Dynamic Theory of Die Swell for Entangled Polymeric Liquids in Tube Extrusion: Correlations of Total and Ultimate Extrudate Swell Effects to Growth Time, Shear Stress and Aspect Ratio Under the Free States

利用挤出胀大动力学理论研究稳态剪切流下HDPE 和PBD液体的挤出胀大行为，建立了自由动态下线团回复和挤出胀大增长时间的回复机制和动力学. 结果表明在自由回复过程中自由线团回复和挤出物胀大增长可分为两个区域(瞬间和推迟区)、三个增长阶段(瞬间、推迟和最终阶段). 证明了自由线团回复和挤出胀大增长可表征为增长时间、剪切应力和长径比的函数。从而从动力学理论推倒出了三种挤出胀大效应(瞬间、推迟和最终)同分子结果参数和挤出操作条件间的相关性. 并建立了总合(TESE)和最终(UESE)两组挤出胀大效应的普适方程.

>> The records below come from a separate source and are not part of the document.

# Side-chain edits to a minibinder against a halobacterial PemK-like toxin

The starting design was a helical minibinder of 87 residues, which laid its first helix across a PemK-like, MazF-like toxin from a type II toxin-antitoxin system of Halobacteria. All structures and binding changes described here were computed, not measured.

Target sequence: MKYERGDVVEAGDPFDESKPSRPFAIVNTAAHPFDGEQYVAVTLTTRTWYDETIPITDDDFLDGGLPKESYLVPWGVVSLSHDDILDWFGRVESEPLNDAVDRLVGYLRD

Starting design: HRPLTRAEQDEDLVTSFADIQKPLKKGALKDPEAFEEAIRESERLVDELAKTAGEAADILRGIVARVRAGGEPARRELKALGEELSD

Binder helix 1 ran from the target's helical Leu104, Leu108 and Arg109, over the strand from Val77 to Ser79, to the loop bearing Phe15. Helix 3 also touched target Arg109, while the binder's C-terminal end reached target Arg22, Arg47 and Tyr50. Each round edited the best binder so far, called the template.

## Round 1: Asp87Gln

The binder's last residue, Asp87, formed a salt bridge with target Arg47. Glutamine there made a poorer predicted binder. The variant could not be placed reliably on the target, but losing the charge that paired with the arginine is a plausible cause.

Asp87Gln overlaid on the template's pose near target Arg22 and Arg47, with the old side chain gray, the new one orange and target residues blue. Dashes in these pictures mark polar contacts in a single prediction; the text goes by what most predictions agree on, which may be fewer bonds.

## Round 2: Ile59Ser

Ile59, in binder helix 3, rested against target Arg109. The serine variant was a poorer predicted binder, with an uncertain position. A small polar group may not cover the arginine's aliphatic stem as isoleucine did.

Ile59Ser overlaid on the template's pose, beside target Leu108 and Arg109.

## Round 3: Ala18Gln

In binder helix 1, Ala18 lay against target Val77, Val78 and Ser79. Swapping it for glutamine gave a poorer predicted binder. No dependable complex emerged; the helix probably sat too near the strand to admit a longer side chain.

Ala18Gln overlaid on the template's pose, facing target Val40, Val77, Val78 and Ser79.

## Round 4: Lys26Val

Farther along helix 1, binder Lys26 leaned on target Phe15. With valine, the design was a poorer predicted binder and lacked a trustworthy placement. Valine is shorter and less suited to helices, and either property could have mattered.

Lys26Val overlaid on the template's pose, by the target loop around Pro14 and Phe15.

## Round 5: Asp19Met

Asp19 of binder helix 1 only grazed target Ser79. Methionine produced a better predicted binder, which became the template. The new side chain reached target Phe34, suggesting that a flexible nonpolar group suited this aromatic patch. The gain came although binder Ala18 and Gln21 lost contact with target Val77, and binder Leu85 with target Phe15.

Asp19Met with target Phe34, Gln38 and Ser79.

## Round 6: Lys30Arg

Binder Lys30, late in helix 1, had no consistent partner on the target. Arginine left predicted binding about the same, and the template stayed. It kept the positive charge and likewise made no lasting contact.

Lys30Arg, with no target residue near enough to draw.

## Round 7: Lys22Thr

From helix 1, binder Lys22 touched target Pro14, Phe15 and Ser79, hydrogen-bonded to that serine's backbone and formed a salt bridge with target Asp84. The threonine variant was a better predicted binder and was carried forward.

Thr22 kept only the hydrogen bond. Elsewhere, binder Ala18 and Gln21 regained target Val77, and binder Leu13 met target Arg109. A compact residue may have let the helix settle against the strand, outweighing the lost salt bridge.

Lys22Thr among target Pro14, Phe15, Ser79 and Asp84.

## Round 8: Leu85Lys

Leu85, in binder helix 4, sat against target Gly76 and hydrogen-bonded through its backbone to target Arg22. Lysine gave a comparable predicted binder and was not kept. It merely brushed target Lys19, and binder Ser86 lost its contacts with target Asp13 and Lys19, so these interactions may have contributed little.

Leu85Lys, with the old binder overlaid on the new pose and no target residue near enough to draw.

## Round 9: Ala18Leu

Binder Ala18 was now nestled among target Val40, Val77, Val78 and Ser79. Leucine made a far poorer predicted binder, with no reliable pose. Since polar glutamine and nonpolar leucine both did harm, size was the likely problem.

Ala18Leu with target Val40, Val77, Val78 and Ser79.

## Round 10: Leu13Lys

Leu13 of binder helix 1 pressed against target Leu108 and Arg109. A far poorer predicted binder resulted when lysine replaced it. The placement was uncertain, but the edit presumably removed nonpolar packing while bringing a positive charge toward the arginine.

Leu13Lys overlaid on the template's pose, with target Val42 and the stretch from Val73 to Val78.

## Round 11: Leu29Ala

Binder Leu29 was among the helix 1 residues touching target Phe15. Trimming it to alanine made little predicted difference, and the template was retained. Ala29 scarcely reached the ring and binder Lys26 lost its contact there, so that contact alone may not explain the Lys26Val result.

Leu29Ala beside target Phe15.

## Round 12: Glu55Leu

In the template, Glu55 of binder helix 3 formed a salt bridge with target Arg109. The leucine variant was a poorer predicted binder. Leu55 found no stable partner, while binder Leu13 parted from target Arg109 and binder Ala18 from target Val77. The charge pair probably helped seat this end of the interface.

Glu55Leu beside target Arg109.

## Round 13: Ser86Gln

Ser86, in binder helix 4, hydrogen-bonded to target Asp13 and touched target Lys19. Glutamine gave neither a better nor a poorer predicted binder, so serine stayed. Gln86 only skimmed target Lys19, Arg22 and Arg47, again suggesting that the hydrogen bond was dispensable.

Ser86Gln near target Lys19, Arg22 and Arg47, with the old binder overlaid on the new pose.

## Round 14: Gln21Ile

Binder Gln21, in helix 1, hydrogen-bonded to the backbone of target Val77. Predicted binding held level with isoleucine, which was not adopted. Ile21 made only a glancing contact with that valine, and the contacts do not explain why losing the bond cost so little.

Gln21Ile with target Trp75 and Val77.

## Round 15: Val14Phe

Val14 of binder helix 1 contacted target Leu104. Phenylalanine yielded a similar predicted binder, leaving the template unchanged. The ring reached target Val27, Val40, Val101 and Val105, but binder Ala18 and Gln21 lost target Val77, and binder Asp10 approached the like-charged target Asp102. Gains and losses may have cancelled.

Dynamic Theory of Die Swell for Entangled Polymeric Liquids in Tube Extrusion: Correlations of Total and Ultimate Extrudate Swell Effects to Growth Time, Shear Stress and Aspect Ratio Under the Free States

The dynamic theory of die swell deduced in a previous paper was extensively applied to study the xtrudate swelling behaviors of two entangled polymeric liquids (HDPE and PBD) in a simple shear flow at steady shear stress. The mechanism and dynamics for the recoils and the recoveries of viscoelastic strains in the extrudate were investigated under the free recovery and dynamic states. It was found that in the course of recovery the free recoil and the growth of die swell in the extrudate may be divided into two recovery regions (instantaneous and delayed regions) and three growth stages (instantaneous, delayed, and ultimate extrudate swelling stages). The free recoil and the extrudate swelling behaviors may be expressed as a function of shear stress. The correlations of instantaneous, delayed, total and ultimate extrudate swell effects to the molecular parameters and the operational variables in the simple shear flow at steady shear stress were derived from the dynamic theory of die swell. Also, two sets of new universal equations on the total extrudate swelling effect (TESE) and ultimate extrudate swelling effect (UESE) were deduced. The first is the universal equation of the logarithmic correlation between the TESE and the growth time under the free and dynamic states; the second is the universal equation of the logarithmic correlation between the UESE and the operational variables under the free and equilibrium states. The first equation was verified by experimental data of PBD with different molecular weights at different operational variables. The second equation was verified by experimental data of HDPE at two temperatures and different operational variables. An excellent agreement result was obtained. The excellent agreement shows that the two universal equations can be used directly to predict the correlations of the TESE and UESE to the growth time, the molecular parameters, and the operational variables under the dynamic and equilibrium states.